2. Contextualize the Application: To enhance understanding, it is crucial to provide context by specifying the field or application where neural networks are used. For instance: - "In the field of computer vision, neural networks have significantly improved object recognition accuracy."
3. Explain the Purpose: Elaborating on the purpose of using a neural network in a sentence can help the reader grasp its significance. For example: - "The neural network was employed to predict stock market trends based on historical data."
4. Highlight the Learning Process: One of the key features of neural networks is their ability to learn from data. Emphasizing this aspect can enhance the sentence's impact. For instance: - "By training the neural network on a large dataset of images, it was able to accurately classify objects with high precision."

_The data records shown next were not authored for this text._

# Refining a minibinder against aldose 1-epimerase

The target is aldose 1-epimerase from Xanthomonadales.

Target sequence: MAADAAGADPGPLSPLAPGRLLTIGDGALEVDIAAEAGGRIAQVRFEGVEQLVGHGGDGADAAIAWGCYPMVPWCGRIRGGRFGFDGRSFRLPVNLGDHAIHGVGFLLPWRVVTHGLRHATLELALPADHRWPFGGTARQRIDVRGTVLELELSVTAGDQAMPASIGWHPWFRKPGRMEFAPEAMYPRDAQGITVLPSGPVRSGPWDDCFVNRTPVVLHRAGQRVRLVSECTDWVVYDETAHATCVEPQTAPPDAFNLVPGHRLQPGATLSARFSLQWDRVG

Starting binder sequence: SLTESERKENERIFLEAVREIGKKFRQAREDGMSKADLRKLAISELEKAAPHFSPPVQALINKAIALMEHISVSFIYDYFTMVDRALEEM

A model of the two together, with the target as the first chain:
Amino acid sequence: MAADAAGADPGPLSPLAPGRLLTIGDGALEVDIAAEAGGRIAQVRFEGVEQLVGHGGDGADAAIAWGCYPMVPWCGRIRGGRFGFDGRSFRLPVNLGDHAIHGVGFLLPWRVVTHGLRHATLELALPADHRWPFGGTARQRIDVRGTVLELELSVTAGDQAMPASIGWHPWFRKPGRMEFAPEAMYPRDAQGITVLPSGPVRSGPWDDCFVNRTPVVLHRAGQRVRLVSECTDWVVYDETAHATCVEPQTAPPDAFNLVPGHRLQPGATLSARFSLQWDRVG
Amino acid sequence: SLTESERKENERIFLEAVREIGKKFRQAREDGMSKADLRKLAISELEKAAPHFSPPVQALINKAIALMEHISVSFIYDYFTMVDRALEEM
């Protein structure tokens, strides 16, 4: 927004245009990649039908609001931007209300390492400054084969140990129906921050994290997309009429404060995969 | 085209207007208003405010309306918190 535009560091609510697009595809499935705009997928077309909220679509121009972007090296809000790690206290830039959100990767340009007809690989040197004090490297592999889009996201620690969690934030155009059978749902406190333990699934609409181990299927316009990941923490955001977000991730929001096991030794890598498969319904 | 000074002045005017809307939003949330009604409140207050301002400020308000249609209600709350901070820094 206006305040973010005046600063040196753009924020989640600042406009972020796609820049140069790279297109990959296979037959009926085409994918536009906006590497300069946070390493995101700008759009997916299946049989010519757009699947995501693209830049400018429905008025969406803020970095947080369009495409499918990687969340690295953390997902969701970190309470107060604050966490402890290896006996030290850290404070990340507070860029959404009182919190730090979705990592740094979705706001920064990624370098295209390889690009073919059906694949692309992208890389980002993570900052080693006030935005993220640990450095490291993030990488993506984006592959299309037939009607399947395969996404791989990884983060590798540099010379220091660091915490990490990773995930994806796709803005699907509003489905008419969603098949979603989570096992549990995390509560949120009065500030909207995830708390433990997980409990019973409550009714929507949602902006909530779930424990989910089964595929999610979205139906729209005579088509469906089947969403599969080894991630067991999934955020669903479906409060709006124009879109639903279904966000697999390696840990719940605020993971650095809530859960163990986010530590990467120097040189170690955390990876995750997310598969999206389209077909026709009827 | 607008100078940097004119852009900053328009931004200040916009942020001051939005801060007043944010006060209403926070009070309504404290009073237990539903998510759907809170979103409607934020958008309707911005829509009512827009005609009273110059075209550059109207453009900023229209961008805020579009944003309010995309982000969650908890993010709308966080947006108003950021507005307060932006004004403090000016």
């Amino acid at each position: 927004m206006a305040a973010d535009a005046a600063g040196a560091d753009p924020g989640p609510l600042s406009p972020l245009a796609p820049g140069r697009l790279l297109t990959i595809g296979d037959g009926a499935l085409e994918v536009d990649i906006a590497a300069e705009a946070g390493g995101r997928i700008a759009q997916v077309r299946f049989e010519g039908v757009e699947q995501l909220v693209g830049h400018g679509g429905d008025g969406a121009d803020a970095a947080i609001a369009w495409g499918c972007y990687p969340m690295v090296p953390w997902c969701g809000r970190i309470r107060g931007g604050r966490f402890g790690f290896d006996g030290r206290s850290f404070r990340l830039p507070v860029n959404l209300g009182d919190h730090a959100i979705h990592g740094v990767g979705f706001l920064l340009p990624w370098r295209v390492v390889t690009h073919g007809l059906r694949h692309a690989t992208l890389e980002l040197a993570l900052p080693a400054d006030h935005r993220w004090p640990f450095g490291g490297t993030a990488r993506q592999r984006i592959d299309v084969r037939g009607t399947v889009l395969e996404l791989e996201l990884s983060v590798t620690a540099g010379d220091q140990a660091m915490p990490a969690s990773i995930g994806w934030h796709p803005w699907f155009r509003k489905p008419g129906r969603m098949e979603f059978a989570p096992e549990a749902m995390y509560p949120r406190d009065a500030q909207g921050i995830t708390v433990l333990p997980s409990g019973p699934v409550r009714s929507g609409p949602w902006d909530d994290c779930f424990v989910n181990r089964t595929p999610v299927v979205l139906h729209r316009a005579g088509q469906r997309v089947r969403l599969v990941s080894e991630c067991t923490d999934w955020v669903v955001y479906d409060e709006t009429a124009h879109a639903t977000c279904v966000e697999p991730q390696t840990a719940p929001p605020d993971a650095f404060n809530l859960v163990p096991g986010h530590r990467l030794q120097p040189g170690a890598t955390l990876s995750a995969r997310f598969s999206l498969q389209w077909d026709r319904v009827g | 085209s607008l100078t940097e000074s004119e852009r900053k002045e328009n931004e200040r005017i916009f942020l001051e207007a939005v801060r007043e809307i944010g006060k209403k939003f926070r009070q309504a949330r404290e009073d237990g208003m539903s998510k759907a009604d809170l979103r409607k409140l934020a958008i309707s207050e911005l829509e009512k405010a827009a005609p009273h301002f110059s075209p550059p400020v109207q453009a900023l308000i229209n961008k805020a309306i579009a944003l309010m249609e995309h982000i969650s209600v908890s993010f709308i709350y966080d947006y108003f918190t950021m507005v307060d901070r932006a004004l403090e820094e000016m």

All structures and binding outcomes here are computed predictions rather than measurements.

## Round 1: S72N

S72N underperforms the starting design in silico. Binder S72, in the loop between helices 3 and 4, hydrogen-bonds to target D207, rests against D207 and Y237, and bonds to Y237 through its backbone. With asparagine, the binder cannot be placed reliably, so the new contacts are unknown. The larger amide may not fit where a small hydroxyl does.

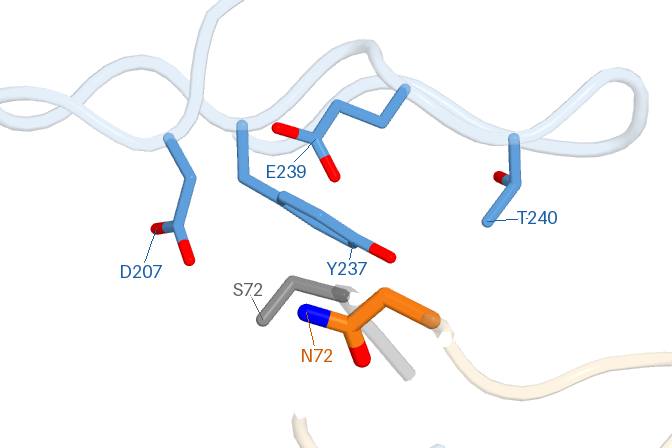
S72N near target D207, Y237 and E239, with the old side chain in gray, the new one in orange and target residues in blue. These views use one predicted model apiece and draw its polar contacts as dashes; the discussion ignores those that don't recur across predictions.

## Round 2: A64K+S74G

5. Mention Specific Neural Network Architectures: There are various types of neural network architectures, such as feedforward, recurrent, and convolutional networks. Referring to a specific architecture can add depth to your sentence. For example: - "The convolutional neural network (CNN) is widely used in image recognition tasks due to its ability to capture spatial features."
6. Discuss Performance and Accuracy: When discussing the outcomes of using a neural network, it is essential to mention its performance and accuracy. This provides a quantitative measure of its effectiveness. For instance: - "The neural network achieved an accuracy of 95% in classifying handwritten digits, outperforming traditional algorithms."
7. Compare with Traditional Methods: To highlight the advantages of neural networks, you can compare their performance with traditional methods. For example: - "Compared to traditional regression models, the neural network demonstrated superior predictive capabilities in analyzing customer behavior."
8. Mention Real-World Applications: To showcase the practicality and versatility of neural networks, it is beneficial to mention real-world applications. For instance: - "Neural networks have been successfully applied in autonomous driving systems, enabling vehicles to perceive and respond to their surroundings." Conclusion: Mastering the usage of the term "neural network" in sentences is crucial for effective communication in the fields of artificial intelligence, machine learning, and data analysis. By following the tips provided in this article, you can confidently incorporate this term into your writing, ensuring clarity and precision. Remember to provide explanations, context, and highlight the key features and applications of neural networks to enhance your sentence's impact.
The word usage examples above have been gathered from various sources to reflect current and historical usage of the word Neural Network. They do not represent the opinions of TranslateEN.com.